(Beginning of Provided data)
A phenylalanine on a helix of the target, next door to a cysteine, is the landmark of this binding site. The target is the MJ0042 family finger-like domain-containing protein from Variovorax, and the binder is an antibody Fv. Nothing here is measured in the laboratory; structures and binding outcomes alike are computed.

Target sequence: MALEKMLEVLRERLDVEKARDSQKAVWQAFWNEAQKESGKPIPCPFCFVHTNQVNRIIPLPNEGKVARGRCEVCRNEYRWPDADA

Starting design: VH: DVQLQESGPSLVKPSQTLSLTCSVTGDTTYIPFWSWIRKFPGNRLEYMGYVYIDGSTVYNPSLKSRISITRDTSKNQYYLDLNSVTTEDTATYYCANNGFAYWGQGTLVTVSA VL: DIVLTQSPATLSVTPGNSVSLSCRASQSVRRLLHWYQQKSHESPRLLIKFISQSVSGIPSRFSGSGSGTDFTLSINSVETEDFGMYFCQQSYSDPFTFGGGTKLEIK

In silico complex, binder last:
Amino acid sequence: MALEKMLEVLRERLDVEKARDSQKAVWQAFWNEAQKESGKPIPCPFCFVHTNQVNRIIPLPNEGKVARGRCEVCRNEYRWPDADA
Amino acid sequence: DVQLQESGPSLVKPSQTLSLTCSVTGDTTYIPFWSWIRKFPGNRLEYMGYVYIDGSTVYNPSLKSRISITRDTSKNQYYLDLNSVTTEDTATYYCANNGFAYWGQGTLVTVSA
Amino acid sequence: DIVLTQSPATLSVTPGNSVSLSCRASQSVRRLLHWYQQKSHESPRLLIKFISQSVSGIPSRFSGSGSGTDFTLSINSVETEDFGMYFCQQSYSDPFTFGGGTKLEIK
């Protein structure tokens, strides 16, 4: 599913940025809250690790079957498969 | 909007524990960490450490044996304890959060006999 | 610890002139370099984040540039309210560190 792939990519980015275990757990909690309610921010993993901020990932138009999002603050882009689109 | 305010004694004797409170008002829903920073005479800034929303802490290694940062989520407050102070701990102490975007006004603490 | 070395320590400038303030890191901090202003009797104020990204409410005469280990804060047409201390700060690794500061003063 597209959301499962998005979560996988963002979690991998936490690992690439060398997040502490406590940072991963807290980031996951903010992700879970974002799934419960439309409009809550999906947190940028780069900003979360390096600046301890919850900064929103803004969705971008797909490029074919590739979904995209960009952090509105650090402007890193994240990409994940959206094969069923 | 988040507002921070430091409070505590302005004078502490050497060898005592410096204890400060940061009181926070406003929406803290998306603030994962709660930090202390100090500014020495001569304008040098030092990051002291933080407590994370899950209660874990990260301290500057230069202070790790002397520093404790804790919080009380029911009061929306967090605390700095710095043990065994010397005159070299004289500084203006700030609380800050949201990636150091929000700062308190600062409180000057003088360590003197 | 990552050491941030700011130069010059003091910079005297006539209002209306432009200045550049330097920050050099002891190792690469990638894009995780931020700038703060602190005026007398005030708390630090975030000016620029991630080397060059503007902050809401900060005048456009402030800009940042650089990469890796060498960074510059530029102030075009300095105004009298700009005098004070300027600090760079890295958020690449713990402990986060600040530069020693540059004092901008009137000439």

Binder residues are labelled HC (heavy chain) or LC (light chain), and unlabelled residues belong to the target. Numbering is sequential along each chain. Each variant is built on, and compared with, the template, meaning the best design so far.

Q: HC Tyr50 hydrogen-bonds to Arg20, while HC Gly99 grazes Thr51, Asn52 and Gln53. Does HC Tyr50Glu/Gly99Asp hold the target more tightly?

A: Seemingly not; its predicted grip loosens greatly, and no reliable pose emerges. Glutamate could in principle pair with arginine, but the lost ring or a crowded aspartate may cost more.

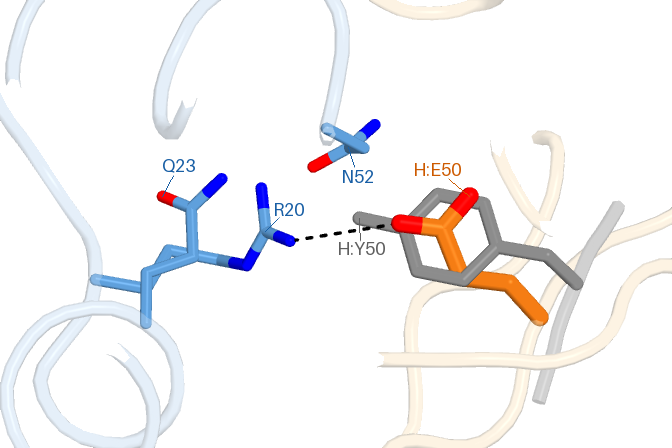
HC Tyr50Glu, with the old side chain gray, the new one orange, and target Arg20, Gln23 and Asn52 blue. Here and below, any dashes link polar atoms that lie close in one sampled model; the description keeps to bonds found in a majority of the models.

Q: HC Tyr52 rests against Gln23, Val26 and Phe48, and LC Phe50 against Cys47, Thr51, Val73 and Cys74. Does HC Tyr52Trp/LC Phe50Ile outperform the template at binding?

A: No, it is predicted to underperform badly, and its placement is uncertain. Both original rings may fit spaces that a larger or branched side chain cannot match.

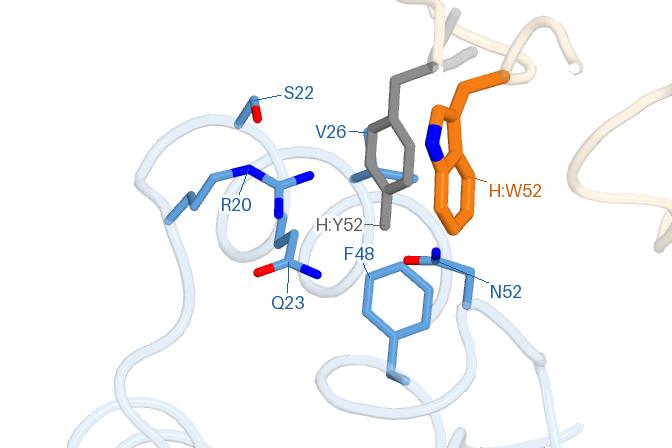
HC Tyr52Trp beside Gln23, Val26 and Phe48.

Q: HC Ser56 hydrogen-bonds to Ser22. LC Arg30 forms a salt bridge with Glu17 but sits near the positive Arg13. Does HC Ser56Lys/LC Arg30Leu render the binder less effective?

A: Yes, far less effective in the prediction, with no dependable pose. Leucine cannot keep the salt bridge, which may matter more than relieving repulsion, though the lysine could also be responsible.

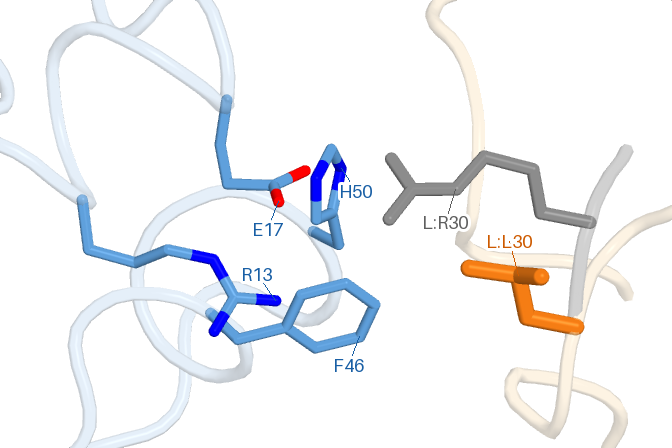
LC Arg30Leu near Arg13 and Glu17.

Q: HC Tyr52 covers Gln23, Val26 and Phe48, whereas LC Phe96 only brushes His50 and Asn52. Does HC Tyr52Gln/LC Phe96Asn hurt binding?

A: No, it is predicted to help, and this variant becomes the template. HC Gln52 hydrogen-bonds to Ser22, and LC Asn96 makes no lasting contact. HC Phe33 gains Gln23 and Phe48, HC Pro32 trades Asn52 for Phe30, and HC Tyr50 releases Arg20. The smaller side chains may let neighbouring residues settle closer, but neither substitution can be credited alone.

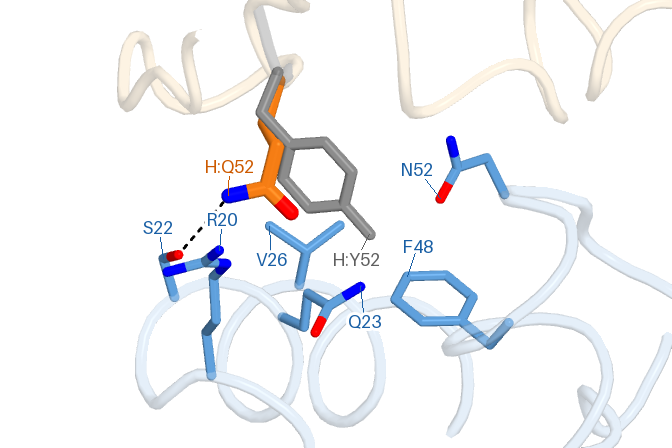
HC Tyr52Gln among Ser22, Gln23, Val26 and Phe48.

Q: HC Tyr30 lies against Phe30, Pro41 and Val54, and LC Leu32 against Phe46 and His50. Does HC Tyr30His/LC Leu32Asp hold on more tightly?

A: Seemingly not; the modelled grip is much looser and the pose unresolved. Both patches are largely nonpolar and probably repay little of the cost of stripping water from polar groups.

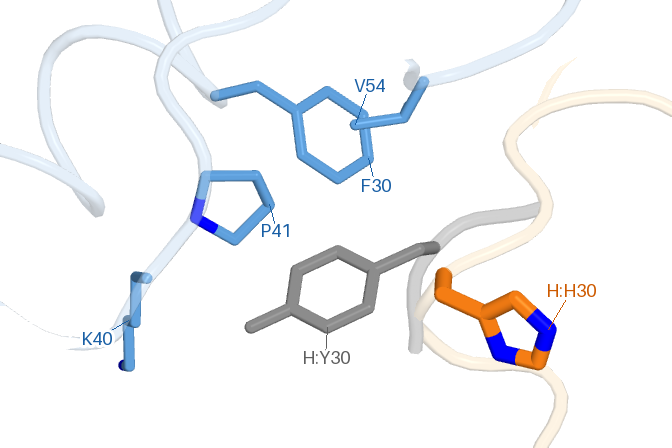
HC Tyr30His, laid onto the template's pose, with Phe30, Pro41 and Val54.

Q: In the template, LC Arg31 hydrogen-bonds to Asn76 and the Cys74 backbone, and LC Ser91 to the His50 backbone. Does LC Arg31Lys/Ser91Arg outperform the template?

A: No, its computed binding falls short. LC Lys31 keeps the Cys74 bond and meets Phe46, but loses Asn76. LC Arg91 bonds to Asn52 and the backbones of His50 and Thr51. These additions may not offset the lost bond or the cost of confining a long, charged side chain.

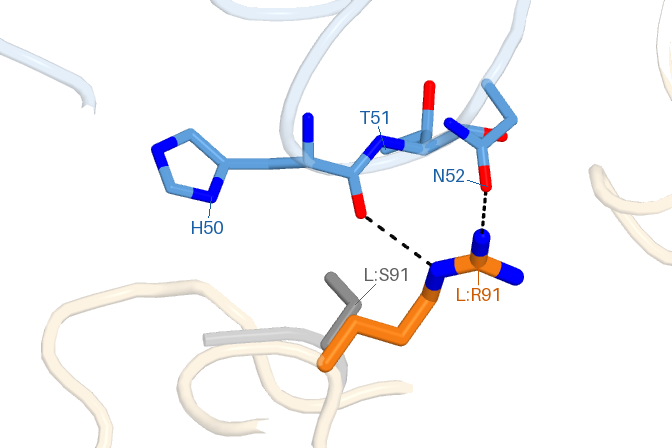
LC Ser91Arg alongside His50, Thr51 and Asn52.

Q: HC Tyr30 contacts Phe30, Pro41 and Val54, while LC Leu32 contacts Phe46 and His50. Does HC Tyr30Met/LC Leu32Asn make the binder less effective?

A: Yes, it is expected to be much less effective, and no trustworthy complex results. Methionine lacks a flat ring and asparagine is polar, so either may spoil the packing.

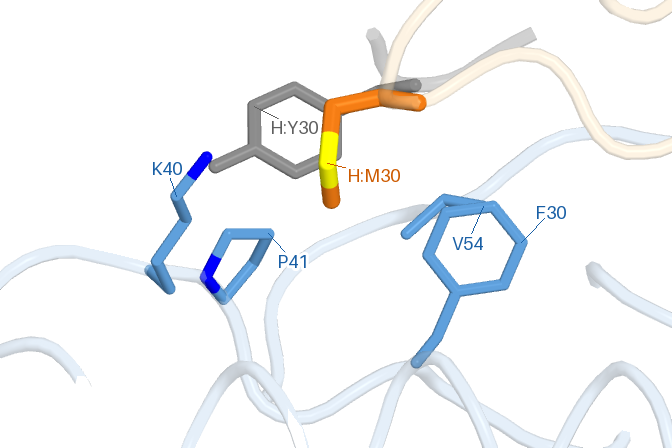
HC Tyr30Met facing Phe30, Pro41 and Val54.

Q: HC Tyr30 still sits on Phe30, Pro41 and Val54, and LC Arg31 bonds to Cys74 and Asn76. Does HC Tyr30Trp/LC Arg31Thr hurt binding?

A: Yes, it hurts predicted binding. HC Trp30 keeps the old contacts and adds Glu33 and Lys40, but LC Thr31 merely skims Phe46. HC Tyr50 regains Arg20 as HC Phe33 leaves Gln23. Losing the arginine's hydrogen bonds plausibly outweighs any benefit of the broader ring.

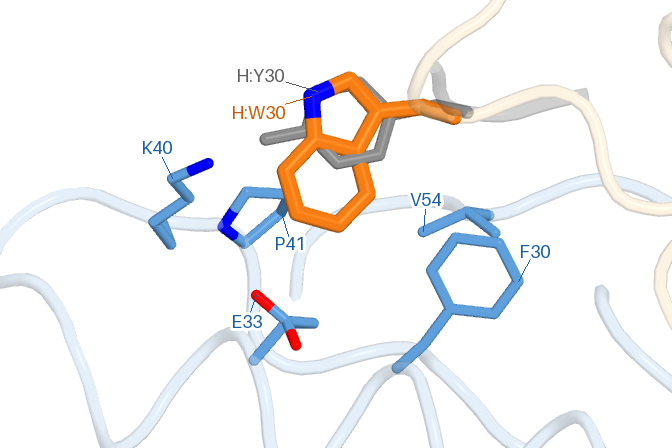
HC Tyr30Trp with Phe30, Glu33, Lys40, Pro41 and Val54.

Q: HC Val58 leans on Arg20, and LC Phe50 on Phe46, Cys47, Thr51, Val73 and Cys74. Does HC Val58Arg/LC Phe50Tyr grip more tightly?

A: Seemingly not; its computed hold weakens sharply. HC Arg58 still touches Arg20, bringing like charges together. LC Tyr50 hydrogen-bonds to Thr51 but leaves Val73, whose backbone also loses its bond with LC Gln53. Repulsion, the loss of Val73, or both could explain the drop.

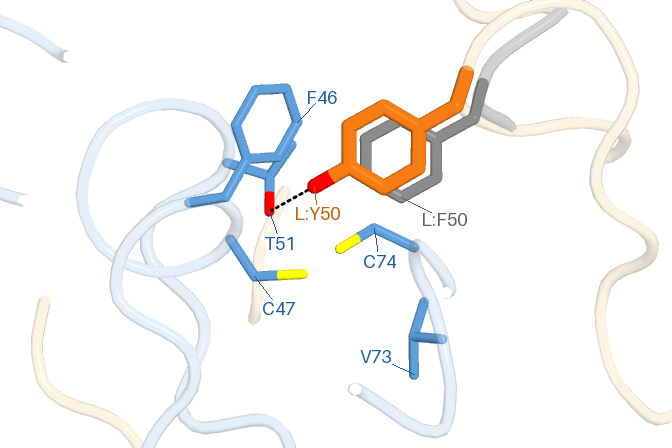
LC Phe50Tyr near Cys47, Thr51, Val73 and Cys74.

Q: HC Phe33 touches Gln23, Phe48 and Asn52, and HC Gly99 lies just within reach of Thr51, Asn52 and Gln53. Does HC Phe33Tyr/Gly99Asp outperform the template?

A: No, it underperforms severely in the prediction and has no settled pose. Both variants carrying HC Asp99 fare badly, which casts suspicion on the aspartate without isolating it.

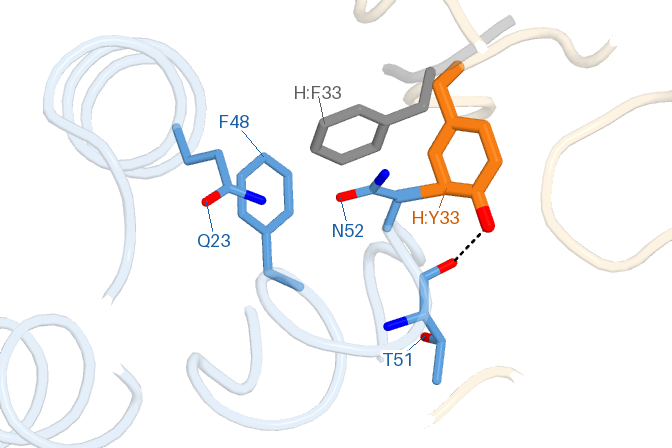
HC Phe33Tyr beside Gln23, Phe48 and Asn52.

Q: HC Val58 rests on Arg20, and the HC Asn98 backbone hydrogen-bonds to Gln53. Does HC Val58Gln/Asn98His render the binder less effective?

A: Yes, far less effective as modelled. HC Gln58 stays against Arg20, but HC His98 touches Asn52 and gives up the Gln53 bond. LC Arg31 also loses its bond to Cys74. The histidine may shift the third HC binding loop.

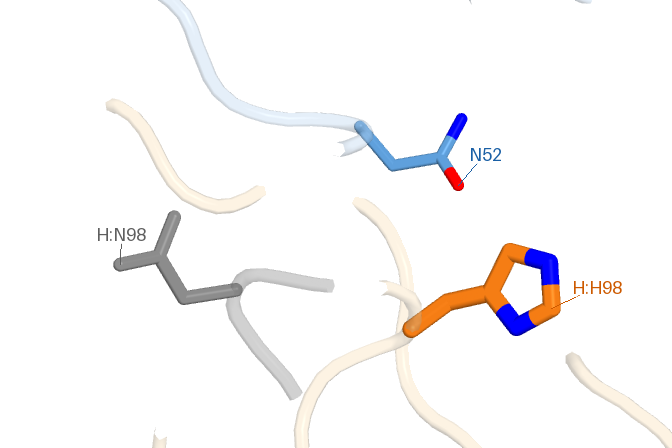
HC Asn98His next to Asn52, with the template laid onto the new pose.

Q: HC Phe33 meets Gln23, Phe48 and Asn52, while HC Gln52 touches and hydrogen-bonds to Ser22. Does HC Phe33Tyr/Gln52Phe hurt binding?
(End of Provided data)
Each line from the one containing "A: No, it underperforms" through the last line of the data should be written out exactly. Skip the pictures, and add no other lines.

A: No, it underperforms severely in the prediction and has no settled pose. Both variants carrying HC Asp99 fare badly, which casts suspicion on the aspartate without isolating it.

HC Phe33Tyr beside Gln23, Phe48 and Asn52.

Q: HC Val58 rests on Arg20, and the HC Asn98 backbone hydrogen-bonds to Gln53. Does HC Val58Gln/Asn98His render the binder less effective?

A: Yes, far less effective as modelled. HC Gln58 stays against Arg20, but HC His98 touches Asn52 and gives up the Gln53 bond. LC Arg31 also loses its bond to Cys74. The histidine may shift the third HC binding loop.

HC Asn98His next to Asn52, with the template laid onto the new pose.

Q: HC Phe33 meets Gln23, Phe48 and Asn52, while HC Gln52 touches and hydrogen-bonds to Ser22. Does HC Phe33Tyr/Gln52Phe hurt binding?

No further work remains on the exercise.